#### Extracted entries
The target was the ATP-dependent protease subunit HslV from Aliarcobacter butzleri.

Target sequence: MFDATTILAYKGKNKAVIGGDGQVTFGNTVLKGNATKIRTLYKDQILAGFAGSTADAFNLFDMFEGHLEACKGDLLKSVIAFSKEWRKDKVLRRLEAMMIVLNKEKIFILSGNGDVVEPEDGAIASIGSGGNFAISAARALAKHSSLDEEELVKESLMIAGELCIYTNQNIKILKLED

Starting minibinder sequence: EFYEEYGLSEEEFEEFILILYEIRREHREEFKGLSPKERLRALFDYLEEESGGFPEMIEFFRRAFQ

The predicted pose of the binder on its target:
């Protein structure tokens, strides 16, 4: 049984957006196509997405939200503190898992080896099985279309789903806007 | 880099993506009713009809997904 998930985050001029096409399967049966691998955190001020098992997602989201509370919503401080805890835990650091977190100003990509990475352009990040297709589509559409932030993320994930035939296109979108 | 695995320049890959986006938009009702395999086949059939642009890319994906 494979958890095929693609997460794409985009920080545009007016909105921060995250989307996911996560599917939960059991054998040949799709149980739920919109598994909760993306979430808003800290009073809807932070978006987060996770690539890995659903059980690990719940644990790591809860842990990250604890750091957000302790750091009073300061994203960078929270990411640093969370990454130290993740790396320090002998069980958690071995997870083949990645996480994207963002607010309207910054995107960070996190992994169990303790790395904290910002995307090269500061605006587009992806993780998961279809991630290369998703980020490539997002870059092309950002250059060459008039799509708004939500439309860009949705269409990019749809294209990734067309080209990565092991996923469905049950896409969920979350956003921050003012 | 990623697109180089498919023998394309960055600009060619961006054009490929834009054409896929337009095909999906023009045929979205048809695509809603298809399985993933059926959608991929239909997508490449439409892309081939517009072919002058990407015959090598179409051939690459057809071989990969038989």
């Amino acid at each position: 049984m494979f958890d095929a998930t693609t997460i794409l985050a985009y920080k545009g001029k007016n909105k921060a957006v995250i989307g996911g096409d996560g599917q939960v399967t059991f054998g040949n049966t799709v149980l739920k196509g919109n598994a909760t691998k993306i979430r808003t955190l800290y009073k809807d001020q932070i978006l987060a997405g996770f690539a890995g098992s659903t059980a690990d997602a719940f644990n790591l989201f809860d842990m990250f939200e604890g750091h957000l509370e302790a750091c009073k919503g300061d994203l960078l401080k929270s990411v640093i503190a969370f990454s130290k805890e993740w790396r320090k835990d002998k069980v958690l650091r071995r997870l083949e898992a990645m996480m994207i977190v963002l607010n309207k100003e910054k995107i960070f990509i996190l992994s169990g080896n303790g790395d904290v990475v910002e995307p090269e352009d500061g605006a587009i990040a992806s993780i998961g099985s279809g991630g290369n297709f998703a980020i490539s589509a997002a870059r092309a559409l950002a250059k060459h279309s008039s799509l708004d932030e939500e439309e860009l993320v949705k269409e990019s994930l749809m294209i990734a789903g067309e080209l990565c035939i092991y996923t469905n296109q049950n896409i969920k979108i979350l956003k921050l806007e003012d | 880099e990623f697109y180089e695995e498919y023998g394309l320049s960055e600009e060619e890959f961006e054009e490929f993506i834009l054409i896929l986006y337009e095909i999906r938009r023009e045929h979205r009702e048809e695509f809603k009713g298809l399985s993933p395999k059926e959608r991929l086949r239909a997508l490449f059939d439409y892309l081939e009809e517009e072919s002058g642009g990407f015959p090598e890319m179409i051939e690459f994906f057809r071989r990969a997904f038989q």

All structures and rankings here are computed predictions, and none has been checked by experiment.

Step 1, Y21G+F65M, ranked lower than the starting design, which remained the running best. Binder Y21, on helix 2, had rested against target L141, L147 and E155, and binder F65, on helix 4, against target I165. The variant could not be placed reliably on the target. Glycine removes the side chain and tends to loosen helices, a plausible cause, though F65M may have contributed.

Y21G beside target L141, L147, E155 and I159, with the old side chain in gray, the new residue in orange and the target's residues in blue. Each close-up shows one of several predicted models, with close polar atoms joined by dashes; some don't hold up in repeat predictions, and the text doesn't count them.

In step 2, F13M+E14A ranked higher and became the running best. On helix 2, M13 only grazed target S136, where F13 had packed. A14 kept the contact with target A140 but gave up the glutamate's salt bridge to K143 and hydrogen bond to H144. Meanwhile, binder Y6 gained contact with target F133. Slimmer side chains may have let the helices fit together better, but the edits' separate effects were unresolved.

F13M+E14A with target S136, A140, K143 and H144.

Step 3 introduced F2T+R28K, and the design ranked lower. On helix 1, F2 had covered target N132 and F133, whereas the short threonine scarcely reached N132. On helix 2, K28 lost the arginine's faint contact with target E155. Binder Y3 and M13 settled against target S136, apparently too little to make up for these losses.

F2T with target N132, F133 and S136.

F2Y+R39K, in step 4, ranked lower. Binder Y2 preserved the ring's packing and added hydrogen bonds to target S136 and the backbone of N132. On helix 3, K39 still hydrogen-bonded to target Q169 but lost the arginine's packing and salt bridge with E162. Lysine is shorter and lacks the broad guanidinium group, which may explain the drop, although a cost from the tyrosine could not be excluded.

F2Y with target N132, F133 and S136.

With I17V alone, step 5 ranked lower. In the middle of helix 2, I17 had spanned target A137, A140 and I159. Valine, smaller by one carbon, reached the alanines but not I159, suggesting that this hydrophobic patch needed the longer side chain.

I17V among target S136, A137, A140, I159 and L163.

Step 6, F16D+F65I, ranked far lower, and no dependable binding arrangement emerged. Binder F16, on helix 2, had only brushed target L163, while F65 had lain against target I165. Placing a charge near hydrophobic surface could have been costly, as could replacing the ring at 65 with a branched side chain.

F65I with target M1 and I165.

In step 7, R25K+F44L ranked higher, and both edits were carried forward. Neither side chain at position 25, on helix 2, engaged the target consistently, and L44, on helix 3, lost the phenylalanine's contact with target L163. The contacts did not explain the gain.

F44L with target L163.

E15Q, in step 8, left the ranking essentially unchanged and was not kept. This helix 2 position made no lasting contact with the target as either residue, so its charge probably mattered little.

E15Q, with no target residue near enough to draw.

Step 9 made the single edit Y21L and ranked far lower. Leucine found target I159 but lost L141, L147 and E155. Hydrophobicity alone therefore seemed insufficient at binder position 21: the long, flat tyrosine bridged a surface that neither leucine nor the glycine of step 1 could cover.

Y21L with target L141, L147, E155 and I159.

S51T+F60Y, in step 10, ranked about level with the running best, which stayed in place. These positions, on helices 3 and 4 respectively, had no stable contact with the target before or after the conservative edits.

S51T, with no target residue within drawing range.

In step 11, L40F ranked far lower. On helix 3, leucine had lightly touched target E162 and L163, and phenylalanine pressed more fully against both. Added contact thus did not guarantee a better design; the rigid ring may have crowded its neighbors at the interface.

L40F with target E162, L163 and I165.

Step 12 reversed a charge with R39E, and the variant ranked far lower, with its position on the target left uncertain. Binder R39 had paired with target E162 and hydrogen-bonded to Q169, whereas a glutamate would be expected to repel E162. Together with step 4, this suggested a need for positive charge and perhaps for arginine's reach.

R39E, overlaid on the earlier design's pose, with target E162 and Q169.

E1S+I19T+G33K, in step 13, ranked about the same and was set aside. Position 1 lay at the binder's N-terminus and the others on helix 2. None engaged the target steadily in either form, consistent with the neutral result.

#### What is required
In the listing above, count every line that contains the word "reached" and give the number with no comment.

#### Written response
2